豚鼠白介素5(IL-5)ELISA檢測試劑盒特異性強,重複性好。批間差小的試劑盒。判斷試劑盒的好與否,靠的不僅是廣告,更應該是靠過硬的技術,穩定的質量,良好的口碑,完善的售後。向日葵视频app网页版在线生物所銷售的全部ELISA試劑盒,全程有技術指導,是各大知名高校和研究所指定合作品牌。期待合作共贏。

豚鼠白介素5(IL-5)ELISA檢測試劑盒

實驗原理

豚鼠白介素5(IL-5)ELISA檢測試劑盒采用雙抗體一步夾心法酶聯免疫吸附試驗(ELISA)。往預先包被豚鼠白介素5(IL-5)捕獲抗體的包被微孔中,依次加入標本、標準品、HRP標記的檢測抗體,經過溫育並徹底洗滌。用底物TMB顯色,TMB在過氧化物酶的催化下轉化成藍色,並在酸的作用下轉化成zui終的黃色。顏色的深淺和樣品中的豚鼠白介素5(IL-5)呈正相關。
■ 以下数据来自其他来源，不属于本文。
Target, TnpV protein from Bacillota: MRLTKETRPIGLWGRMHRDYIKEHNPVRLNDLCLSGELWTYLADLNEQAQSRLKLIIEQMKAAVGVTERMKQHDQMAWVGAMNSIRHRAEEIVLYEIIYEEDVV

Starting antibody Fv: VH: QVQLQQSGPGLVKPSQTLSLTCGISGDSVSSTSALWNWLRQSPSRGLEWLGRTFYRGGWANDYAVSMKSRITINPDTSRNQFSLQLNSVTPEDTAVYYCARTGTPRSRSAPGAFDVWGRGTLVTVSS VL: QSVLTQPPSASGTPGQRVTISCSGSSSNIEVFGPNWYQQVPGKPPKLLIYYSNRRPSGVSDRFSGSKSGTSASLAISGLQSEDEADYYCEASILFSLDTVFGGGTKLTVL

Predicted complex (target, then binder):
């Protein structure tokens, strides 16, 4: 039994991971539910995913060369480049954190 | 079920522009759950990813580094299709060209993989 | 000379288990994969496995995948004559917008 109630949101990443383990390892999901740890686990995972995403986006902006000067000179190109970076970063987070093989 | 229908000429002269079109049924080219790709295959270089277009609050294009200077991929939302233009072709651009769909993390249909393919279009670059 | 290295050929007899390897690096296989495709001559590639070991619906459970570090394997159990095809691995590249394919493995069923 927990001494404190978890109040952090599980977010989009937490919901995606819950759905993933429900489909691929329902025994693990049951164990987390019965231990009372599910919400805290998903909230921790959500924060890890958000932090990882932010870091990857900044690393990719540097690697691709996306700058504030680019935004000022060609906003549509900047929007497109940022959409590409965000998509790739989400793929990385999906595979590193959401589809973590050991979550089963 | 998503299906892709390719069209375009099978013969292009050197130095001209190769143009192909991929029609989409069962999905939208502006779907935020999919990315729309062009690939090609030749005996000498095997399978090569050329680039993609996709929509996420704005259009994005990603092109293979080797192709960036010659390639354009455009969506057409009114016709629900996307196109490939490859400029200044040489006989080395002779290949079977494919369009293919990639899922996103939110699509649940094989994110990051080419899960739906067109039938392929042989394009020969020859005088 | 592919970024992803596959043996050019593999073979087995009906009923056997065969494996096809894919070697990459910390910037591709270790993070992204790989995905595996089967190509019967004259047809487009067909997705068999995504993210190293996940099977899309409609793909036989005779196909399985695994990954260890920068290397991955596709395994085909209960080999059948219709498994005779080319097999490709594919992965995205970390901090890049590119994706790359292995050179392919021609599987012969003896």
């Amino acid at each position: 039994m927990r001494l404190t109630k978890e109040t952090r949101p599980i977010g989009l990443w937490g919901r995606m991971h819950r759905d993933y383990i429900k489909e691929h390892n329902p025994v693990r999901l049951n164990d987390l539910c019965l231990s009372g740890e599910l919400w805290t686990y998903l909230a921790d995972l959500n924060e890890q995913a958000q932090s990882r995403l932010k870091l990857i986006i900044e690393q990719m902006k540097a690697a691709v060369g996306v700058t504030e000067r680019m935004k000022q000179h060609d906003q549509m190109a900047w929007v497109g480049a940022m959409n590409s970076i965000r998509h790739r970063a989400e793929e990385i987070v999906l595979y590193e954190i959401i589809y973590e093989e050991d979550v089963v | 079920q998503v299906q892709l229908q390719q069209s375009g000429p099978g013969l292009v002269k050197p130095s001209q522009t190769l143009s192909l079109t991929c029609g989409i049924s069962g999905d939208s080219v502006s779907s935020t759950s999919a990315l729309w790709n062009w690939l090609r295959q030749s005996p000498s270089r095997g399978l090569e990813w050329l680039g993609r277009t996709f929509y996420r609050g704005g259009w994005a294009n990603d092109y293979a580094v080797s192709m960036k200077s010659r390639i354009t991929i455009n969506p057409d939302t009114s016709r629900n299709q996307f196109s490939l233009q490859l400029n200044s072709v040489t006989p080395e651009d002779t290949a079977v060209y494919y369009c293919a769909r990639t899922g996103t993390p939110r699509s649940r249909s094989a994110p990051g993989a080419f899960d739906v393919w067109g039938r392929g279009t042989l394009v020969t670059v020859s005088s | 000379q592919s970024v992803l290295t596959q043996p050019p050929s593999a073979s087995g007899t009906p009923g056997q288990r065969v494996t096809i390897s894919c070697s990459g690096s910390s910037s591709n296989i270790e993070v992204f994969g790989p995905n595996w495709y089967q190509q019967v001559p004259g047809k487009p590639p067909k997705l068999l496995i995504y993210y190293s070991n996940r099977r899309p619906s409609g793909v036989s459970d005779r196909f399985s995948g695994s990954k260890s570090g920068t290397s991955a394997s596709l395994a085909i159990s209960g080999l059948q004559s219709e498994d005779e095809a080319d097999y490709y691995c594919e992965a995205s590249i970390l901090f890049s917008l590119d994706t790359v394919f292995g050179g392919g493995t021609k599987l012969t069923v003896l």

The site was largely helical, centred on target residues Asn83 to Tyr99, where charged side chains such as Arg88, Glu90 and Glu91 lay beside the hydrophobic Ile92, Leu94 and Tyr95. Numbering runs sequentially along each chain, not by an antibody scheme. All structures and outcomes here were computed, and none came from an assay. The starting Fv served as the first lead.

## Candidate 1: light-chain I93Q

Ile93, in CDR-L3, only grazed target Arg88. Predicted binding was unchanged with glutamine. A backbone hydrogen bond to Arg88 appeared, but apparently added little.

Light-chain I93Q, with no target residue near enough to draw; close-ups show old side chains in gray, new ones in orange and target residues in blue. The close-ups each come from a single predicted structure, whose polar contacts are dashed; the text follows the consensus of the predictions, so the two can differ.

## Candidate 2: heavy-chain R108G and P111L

用酶標儀在450nm 波長下測定吸光度(OD 值),計算樣品濃度。

樣本處理及要求

1.  血清將收集於血清分離管的全血標本在室溫放置2小時或4℃過夜,然後1000×g離心20 分鍾,取上清即可,或將上清置於-20℃或-80℃保存,但應避免反複凍融。
2.  血漿用EDTA或肝素作為抗凝劑采集標本,並將標本在采集後的30分鍾內於2-8℃ 1000×g離心15分鍾,取上清即可檢測,或將上清置於-20℃或-80℃保存,但應避免反複凍融。
3.  組織勻漿:用預冷的PBS (0.01M, pH=7.4)衝洗組織,去除殘留血液(勻漿中裂解的紅細胞會影響測量結果),稱重後將組織剪碎。將剪碎的組織與對應體積的PBS(一般按1:9的重量體積比,比如1g的組織樣品對應9mL的PBS,具體體積可根據實驗需要適當調整,並做好記錄。推薦在PBS中加入蛋白酶抑製劑)加入玻璃勻漿器中,於冰上充分研磨。為了進一步裂解組織細胞,可以對勻漿液進行超聲破碎,或反複凍融。zui後將勻漿液於5000×g離心5~10分鍾,取上清檢測。

4.  細胞培養物上清或其它生物標本:請1000×g離心20分鍾,取上清即可檢測,或將上清置於-20℃或-80℃保存,但應避免反複凍融。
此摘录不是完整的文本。